Halatap
メール、QR、vCard、Apple Walletへの最新デジタル名刺の作成・共有・エクスポートを単一ダッシュボードから行えるプラットフォーム。
Next.js 16
React 19
TypeScript
Convex
Tailwind CSS 4
Radix UI
Resend

概要
Halatapは紙の名刺を、常に最新情報へアップデートできるデジタル名刺へと置き換えます。各ユーザーにダッシュボードが提供され、テンプレート群から名刺を作成して、状況に応じた最適な方法(公開リンク、QRコード、メール、ダウンロード可能な連絡先ファイル、またはApple Walletに直接保存できるパス)で共有できます。Next.jsとConvexで構築されたフルスタックアプリであり、セキュアなアカウント機能、リアルタイムデータ、英語とアラビア語の双方に対応しています。
課題
紙の名刺は時代遅れになりつつあります。肩書や電話番号が変わった瞬間に情報は古くなり、紛失しやすく、物理的な1つのフォーマットでしか存在できません。一方でデジタル共有も実際には十分ではなく、リンク、PDF、QRコード、メッセージアプリなどに情報が散在し、信頼できる一元的なソースがありません。

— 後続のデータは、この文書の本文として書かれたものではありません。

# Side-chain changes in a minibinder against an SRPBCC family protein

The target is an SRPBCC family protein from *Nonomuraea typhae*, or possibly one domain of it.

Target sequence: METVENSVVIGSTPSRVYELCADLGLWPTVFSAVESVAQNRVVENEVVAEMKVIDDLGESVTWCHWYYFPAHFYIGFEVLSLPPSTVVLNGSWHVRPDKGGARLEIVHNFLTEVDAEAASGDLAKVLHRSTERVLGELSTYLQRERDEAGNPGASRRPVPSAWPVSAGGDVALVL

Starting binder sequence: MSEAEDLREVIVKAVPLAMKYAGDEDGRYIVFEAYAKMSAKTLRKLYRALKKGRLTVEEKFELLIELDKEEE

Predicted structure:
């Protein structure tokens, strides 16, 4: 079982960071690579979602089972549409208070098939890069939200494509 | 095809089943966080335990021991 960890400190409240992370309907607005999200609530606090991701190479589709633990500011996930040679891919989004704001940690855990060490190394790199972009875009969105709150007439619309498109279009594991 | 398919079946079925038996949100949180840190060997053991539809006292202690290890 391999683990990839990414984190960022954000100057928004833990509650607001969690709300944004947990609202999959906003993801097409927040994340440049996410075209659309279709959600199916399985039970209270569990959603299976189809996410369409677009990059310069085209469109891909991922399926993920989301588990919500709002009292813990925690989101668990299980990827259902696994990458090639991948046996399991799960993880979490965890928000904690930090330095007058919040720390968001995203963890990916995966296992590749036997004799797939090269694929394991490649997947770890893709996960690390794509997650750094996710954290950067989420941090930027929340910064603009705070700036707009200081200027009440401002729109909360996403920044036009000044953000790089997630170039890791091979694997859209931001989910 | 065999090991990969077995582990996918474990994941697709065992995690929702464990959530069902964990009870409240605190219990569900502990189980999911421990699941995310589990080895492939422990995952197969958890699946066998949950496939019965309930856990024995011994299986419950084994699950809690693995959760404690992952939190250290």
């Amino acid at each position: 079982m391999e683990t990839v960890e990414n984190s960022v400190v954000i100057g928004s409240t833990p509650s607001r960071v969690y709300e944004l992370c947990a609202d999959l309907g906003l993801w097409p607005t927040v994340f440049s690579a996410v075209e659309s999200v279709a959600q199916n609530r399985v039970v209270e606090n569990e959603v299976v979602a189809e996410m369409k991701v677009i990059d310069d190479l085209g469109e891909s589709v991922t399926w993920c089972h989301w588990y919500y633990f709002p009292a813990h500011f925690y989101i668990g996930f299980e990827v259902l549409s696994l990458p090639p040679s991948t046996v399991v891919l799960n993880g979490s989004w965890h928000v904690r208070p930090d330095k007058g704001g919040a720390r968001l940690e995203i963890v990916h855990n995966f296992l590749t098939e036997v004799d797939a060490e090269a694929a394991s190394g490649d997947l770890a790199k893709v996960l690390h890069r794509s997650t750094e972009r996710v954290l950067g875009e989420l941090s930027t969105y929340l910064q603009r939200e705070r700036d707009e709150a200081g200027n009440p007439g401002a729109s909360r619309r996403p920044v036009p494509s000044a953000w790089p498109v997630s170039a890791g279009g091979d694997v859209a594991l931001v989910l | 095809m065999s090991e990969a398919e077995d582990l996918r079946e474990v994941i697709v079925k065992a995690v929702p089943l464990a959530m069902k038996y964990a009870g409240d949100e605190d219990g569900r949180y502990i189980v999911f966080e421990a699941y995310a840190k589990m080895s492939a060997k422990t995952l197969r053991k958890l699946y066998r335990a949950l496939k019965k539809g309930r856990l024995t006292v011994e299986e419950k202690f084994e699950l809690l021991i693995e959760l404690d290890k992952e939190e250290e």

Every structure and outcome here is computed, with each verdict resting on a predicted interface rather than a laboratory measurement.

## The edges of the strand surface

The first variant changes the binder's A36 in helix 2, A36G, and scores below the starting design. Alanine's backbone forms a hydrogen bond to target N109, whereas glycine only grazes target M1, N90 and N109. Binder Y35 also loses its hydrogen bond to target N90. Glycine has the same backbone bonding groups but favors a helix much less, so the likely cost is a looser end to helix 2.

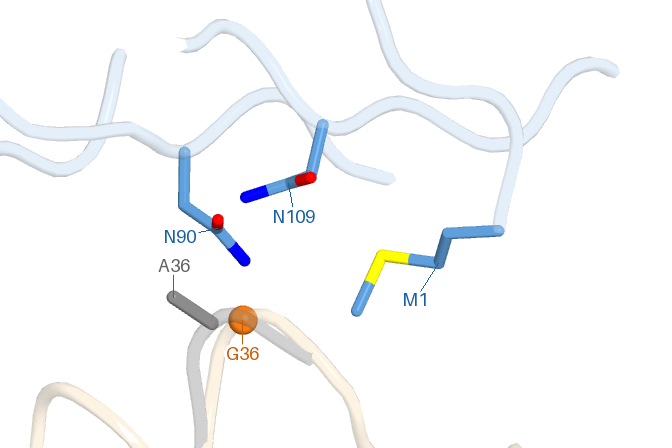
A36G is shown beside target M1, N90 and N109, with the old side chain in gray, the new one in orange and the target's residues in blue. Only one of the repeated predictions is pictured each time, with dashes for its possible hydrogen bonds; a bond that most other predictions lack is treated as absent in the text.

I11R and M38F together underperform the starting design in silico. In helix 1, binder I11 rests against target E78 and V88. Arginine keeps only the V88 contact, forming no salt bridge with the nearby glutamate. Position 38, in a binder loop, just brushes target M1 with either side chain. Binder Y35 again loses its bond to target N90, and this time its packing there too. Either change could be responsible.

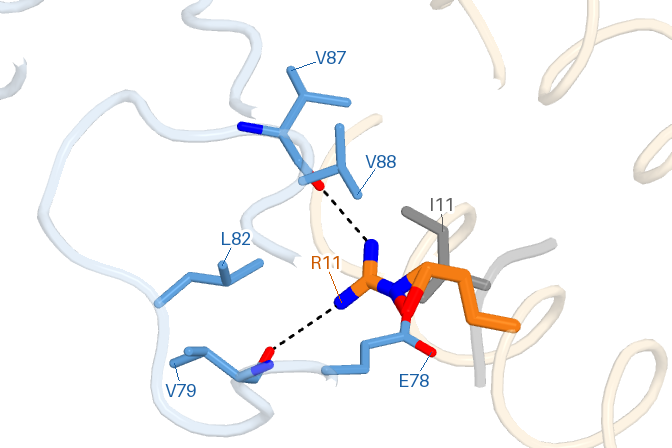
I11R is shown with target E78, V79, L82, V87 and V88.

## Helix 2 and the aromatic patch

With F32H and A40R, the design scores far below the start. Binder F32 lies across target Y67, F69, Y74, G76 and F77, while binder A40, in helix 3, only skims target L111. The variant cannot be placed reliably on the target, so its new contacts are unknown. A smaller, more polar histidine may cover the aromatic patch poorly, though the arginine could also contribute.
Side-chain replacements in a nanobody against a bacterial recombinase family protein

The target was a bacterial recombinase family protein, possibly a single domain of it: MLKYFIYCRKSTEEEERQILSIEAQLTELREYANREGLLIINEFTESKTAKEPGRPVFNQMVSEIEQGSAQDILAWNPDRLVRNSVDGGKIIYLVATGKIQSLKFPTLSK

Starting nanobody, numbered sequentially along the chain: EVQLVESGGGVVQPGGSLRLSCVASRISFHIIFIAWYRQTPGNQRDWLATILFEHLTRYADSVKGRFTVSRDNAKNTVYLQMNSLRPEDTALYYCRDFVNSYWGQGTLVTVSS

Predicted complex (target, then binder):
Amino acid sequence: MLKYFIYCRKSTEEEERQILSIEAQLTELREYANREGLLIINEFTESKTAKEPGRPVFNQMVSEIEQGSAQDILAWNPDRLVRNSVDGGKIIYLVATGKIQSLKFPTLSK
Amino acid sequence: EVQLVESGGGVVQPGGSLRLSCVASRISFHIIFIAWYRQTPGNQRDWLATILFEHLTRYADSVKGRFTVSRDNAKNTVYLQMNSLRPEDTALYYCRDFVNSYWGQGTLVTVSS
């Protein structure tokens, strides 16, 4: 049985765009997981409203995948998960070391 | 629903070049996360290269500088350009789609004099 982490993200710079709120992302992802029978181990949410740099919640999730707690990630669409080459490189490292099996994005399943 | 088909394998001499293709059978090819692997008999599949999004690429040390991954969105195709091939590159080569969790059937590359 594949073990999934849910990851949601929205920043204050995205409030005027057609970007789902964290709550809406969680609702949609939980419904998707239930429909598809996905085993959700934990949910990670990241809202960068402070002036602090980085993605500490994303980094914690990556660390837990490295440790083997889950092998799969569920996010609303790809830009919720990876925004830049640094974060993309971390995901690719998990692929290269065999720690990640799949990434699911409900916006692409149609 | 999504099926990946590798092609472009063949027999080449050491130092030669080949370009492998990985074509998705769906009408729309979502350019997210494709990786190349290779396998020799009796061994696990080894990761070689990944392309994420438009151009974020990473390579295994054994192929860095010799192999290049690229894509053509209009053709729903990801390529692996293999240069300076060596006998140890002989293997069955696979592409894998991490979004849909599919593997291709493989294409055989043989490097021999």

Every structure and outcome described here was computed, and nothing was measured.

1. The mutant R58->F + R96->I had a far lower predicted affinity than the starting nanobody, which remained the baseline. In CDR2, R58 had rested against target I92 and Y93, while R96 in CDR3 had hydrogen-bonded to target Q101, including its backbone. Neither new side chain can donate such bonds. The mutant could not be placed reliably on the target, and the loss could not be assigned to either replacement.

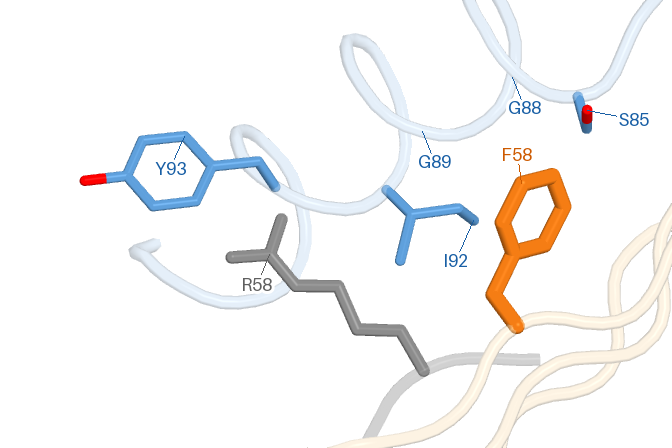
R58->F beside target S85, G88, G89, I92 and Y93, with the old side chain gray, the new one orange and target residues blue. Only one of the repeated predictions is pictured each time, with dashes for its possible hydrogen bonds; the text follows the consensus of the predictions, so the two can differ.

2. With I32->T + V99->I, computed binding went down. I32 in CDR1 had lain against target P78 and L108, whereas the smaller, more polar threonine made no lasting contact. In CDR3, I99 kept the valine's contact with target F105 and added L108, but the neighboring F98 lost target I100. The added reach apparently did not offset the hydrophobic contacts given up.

さらに、グローバルユーザーは複数言語での名刺を必要とし、チームには1枚ずつではなく一括で多数の名刺を作成できる手段が求められます。Halatapは、これらすべてを単一システムに統合することを目指しました。
役割とアプローチ
これはチームプロジェクトであり、私は他の開発者とともにフロントエンド全般および複数のエンドツーエンド機能の実装を担当しました。業務内容は名刺作成機能とダッシュボード体験、共有フロー、そしてアプリ外での有用性を高める連携機能(Walletパス、vCardエクスポート、メール配信)に及びました。一貫した開発アプローチとしてプロダクトのモジュール性を重視しました。1つのテンプレートシステムからエディタプレビューと公開カードの両方を描画し、1つのカードスキーマで単一作成とCSV一括インポートの両方を賄うことで、機能ごとに枝分かれさせることなく共通基盤を再利用しました。
技術スタック
主な機能
ギャラリー


課題と解決策
アクセス制御は複雑化させずに柔軟性を保つ必要がありました。公開カードと非公開カードでは異なるルールが必要となるため、共有機能はカードと受信者に紐づく専用のsharesテーブルとしてモデル化しました。公開アクセスはカードが明示的に公開設定されている場合にのみ許可され、その検証処理はUI全体に散らばせるのではなく、カード取得クエリの内部に集約しています。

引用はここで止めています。